The two of us are from very different worlds. One of us is a millionaire investor, the other a care worker and trade union member. We have totally different experiences of the British economy, but we share a fundamental belief that it is broken — and the government in its autumn statement did nothing to fix it.
The cost of living crisis affects all of us, but it does not affect us equally. One of us struggles to afford the spiraling price of the weekly shop, while the other can shop as before, unaffected by rising food prices. One of us fears turning on the heating to keep her house warm, while the other can heat her home and travel for some winter sun without a second thought.
This is not how an economy succeeds. The argument of former British prime minister Liz Truss — that the only route to economic success is to allow inequality in our country to grow even greater — is simply wrong. Wealth does not come from the top and trickle down, it comes from all of us. There is no route to prosperity through increasing inequality.
Illustration: Yusha
The new finance minister, British Chancellor of the Exchequer Jeremy Hunt, might have accepted this argument in theory, saying in his autumn statement that he is “asking more from those who have more,” but this is not the reality. A slight lowering of the threshold for the top rate of tax and some tweaks to the thresholds for dividend and capital gains taxes would, as one of us can testify, hardly be noticed by those with real wealth.

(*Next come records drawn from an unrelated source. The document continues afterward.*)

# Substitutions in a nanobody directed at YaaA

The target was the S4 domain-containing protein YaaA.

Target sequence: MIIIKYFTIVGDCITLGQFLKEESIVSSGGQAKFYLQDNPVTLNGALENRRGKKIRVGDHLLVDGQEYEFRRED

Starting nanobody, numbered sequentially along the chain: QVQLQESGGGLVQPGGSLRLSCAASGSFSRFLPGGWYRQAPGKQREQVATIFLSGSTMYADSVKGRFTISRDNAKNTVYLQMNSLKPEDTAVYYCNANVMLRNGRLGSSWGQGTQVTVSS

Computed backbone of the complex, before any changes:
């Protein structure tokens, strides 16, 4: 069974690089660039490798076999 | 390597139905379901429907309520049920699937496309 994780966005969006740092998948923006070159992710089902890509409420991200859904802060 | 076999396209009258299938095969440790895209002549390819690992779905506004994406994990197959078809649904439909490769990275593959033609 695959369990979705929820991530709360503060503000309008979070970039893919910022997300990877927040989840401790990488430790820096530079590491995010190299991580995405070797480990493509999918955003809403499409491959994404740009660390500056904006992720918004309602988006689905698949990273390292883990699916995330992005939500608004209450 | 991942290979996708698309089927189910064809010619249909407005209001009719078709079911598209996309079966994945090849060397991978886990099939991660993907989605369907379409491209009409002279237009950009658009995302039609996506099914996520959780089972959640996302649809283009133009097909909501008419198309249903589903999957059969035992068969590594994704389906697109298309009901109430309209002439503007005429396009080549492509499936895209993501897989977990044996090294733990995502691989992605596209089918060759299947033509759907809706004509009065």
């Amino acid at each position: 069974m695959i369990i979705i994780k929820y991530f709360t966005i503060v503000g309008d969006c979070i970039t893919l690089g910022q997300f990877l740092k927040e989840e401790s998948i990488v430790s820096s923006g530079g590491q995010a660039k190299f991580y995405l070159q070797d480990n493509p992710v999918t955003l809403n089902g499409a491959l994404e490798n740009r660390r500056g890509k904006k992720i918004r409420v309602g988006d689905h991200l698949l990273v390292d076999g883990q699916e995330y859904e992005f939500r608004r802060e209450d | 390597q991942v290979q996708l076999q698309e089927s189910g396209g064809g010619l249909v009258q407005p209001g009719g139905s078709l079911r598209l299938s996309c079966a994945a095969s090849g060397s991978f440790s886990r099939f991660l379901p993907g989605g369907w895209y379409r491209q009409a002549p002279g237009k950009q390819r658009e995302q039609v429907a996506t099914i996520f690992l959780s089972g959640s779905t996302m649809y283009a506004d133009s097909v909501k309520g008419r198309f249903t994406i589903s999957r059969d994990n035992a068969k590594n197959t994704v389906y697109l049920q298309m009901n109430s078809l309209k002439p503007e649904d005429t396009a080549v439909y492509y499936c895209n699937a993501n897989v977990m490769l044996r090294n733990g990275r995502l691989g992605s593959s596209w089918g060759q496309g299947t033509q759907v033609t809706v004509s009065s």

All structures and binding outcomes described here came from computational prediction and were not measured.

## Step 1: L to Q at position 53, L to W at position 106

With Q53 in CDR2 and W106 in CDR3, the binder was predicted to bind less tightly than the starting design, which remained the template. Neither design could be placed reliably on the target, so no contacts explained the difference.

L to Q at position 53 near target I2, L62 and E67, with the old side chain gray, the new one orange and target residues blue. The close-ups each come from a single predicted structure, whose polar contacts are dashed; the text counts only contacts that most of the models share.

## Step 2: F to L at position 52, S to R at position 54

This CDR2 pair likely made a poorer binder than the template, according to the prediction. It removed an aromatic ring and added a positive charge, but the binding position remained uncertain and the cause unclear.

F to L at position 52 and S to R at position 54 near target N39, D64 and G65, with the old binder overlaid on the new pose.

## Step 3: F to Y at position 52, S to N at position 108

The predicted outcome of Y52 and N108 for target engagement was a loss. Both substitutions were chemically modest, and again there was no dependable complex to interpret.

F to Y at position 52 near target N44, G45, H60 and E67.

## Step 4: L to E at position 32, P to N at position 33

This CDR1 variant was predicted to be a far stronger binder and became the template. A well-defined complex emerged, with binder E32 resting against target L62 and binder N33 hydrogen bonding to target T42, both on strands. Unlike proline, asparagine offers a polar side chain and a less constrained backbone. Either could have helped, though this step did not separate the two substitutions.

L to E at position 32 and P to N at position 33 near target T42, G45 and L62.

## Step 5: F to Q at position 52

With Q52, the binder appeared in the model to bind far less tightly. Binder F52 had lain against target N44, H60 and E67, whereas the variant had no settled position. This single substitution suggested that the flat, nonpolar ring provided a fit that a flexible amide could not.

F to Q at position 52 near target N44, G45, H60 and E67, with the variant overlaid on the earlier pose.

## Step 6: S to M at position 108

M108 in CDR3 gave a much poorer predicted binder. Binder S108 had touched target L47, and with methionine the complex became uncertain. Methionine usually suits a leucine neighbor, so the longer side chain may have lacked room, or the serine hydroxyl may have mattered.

In comparison, a squeeze on income tax rates for low and middle earners raises far more revenue and would cause far more economic pain.
EASY REVENUE
Instead of squeezing low earners, Hunt should have matched his actions to his rhetoric and taxed wealth at the top. If Truss’ attempt to give huge tax cuts to rich people is part of what crashed the economy, then the opposite seems like a good place to start in fixing it — as even those of us on the highest incomes should recognize.
Let us start with taxing the seriously wealthy — people with wealth of more than £10 million (US$12.26 million). A wealth tax of just 1 or 2 percent on stocks of more than £10 million would give our country the investment it desperately needs to see out the hard winter to come. A 1.1 percent tax on wealth above £10 million would raise £10 billion from the wealthiest 0.04 percent of the population, according to Arun Advani, assistant professor of economics at the University of Warwick’s CAGE research center.
We also need to make sure that people’s incomes are taxed at the same rate, no matter how they are earned. The reality of our current tax system is that money made from work, such as caring for vulnerable people, is taxed at a higher rate than money made from investments or the rising value of assets. The unfairness is maddening, and it is also holding our economy back.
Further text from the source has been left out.